The USGS and networks contributing to the Advance National Seismic System (ANSS) take great effort to provide accurate and timely earthquake information. Occasionally our systems produce erroneous information that is released to the public via our web pages or Earthquake Notification System. These mistakes are generally promptly identified by seismologists, removed from our web pages, and “delete” e-mails are sent through ENS. The event webpage will have a note on it indicating that the event was deleted and in some cases the reason for the erroneous event and subsequent removal.

In the interest of rapidly providing earthquake information to the public, most of the information about earthquakes that occur in the USA is automatically posted to the web and ENS if it meets quality standards. There is a trade off between the speed of our earthquake notifications and number of false alarms in the same way that any kind of "breaking news" story may have substantial changes or corrections as more information is received. The faster we release earthquake locations and magnitudes, the more likely it is that the information may be erroneous. Experience demonstrates that imposing more restrictive quality standards prevents the release of legitimate earthquake information.

There are multiple causes of false earthquake reports. Automatic systems are particularly prone to errors following large earthquake when earthquake location algorithms misidentify reflected and refracted seismic waves created by a single earthquake. In this case, one earthquake can turn into "events" located in areas far from the earthquake.
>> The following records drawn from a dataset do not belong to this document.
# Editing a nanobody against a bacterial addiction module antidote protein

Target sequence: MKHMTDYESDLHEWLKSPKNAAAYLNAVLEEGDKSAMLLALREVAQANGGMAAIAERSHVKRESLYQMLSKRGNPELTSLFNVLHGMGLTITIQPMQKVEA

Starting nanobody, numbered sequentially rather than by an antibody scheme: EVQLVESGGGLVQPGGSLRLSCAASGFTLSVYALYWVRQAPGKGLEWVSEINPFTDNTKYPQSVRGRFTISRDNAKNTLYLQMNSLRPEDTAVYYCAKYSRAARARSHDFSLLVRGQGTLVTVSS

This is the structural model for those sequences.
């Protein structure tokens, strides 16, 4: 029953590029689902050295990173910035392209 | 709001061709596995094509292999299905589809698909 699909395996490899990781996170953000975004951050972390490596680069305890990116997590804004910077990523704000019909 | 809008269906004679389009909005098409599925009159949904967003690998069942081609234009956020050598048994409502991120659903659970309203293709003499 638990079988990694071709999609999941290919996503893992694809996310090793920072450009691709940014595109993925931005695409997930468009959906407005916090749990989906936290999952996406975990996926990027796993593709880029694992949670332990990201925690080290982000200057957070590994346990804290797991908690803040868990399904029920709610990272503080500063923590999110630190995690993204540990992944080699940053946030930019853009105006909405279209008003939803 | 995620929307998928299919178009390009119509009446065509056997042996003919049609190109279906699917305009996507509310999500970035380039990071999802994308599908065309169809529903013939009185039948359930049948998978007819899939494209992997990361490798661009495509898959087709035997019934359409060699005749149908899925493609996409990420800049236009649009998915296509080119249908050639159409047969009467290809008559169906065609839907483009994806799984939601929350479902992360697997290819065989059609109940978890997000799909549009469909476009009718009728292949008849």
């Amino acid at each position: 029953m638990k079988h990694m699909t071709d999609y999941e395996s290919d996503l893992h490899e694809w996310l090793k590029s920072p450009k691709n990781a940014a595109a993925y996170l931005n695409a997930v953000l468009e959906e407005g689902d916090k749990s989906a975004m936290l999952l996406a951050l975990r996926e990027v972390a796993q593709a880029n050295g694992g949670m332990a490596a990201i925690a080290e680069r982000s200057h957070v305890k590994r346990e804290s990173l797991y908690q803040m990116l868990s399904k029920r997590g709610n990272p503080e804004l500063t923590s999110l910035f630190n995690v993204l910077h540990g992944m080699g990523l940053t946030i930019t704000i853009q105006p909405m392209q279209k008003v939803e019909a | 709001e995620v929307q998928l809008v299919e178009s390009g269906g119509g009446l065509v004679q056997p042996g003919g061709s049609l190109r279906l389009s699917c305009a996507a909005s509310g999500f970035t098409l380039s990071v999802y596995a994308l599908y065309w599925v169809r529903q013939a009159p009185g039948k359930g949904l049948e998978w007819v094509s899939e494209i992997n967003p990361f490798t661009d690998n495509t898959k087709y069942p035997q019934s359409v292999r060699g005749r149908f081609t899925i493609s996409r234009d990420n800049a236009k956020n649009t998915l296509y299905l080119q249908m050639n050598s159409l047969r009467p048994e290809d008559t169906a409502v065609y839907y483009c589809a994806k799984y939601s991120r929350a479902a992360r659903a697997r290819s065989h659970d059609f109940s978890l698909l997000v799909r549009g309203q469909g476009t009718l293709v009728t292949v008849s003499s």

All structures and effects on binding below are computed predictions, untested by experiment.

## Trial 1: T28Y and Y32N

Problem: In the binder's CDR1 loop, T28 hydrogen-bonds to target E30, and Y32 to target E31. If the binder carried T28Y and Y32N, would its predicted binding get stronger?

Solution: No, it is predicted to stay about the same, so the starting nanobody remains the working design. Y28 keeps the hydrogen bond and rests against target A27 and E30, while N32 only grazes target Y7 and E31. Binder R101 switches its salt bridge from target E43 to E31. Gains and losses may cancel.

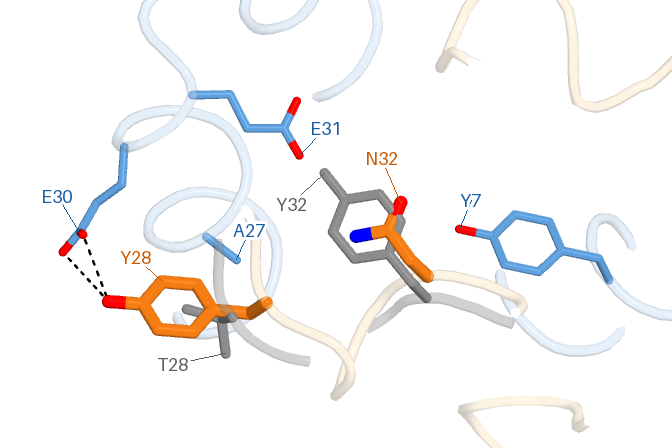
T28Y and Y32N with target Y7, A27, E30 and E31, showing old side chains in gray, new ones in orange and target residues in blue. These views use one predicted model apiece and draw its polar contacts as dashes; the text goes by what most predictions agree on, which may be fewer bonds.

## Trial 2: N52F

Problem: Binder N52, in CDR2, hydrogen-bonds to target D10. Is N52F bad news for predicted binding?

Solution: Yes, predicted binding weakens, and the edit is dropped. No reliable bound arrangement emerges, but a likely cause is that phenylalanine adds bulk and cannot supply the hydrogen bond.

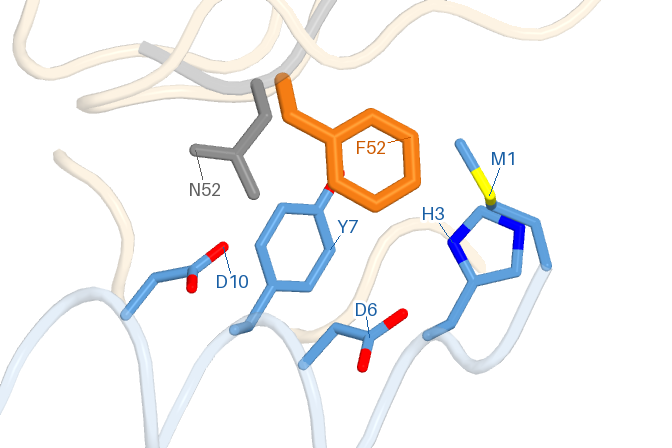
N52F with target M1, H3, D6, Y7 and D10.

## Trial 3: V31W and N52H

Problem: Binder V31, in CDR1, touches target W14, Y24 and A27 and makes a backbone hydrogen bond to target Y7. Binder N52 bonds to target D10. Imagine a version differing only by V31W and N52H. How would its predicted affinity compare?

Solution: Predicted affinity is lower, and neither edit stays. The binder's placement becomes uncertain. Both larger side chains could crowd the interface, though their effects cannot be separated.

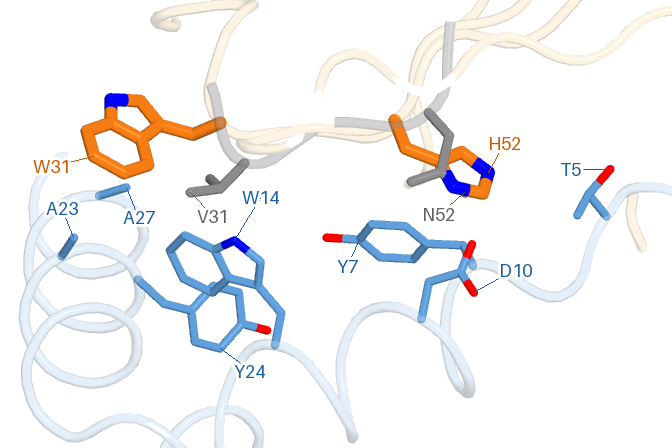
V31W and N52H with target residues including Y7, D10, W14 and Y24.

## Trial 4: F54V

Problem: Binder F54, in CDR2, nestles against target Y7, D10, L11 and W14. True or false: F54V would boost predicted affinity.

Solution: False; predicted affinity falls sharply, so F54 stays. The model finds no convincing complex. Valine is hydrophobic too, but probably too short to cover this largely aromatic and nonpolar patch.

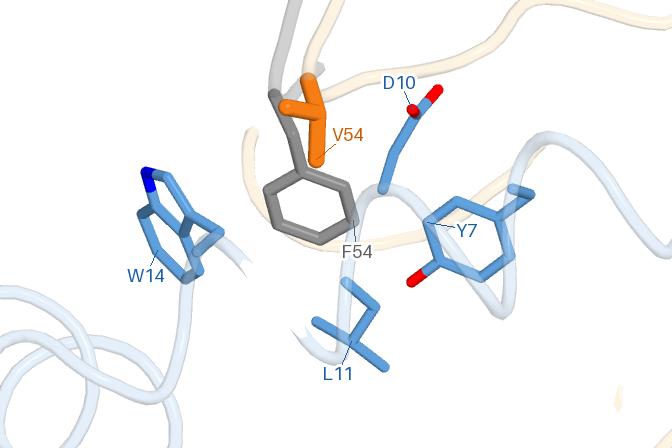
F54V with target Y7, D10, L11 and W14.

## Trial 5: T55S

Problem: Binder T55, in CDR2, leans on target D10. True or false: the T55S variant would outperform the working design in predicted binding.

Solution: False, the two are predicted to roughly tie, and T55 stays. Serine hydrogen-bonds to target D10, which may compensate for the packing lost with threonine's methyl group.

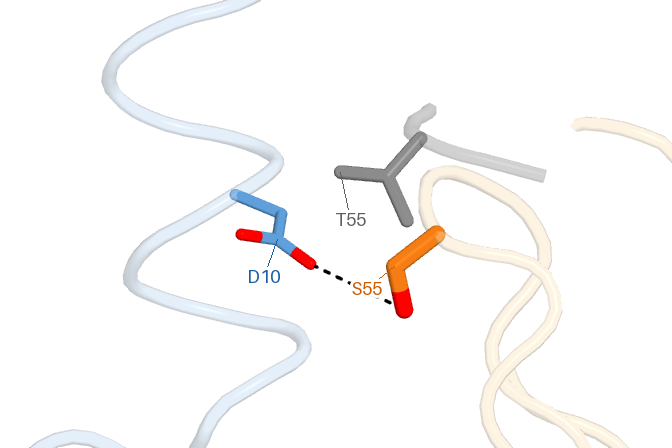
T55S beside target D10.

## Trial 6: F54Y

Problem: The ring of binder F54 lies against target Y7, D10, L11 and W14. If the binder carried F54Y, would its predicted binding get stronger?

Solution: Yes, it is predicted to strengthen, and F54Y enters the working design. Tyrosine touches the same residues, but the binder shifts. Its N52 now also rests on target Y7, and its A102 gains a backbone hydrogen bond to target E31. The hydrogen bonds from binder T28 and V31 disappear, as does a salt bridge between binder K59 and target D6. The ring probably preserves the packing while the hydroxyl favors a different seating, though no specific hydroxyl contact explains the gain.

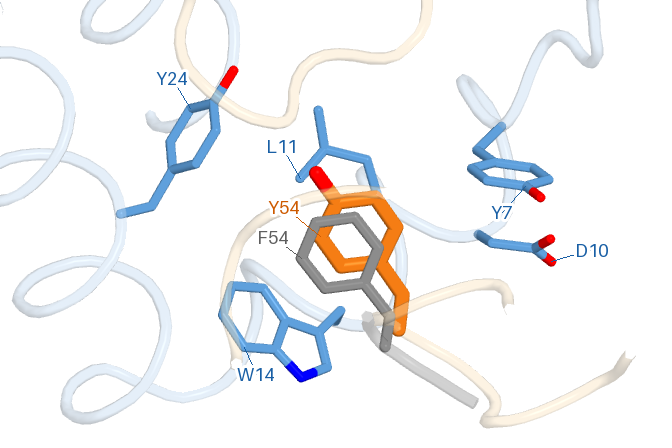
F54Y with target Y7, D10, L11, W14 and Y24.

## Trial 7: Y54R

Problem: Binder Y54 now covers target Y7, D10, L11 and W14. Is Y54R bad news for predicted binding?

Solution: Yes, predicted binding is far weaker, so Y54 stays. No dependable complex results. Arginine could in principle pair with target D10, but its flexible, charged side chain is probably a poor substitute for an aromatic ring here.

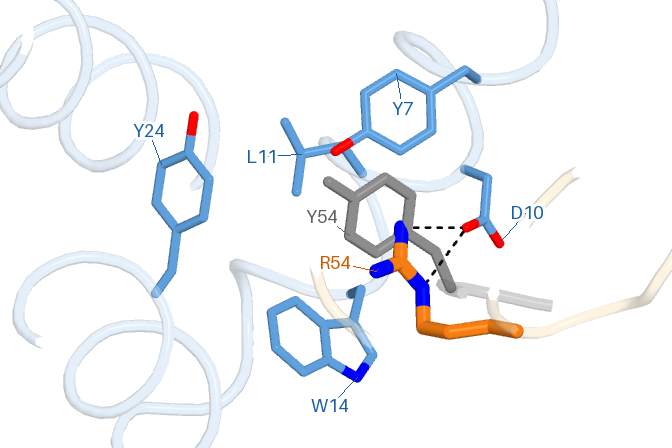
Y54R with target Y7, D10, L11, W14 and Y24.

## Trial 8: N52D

In other cases, noise in legacy analog telephone circuits that bring the data from seismometers to computers can be misidentified as earthquakes. Software optimized to locate local earthquakes by ANSS “regional” seismic networks in the USA occasionally may mislocate a large earthquake occurring on the other side of the Earth (e.g., China) deeply beneath the seismic network. Adding to this complexity, there are multiple seismic monitoring networks that contribute their earthquake locations and magnitudes to the ANSS system. These networks use different data and algorithms to locate the earthquakes, and sometimes the spatial separation of the contributed locations is so large that our systems interpret the independent solutions as distinct earthquakes of similar magnitude and location. In this situation, a delete message will be sent for one of the earthquake solutions but an earthquake did occur.

We are continuously improving our automatic systems and manual procedures to reduce the number of false earthquake reports. However, with the advent of rapid distribution methods like RSS/ATOM feeds and the re-distribution of our alerts through social media sites, our errors are more widely seen and more difficult to retract completely. For these reasons, it is very important to remember that this data is preliminary and users should check our web site for the most recent updates.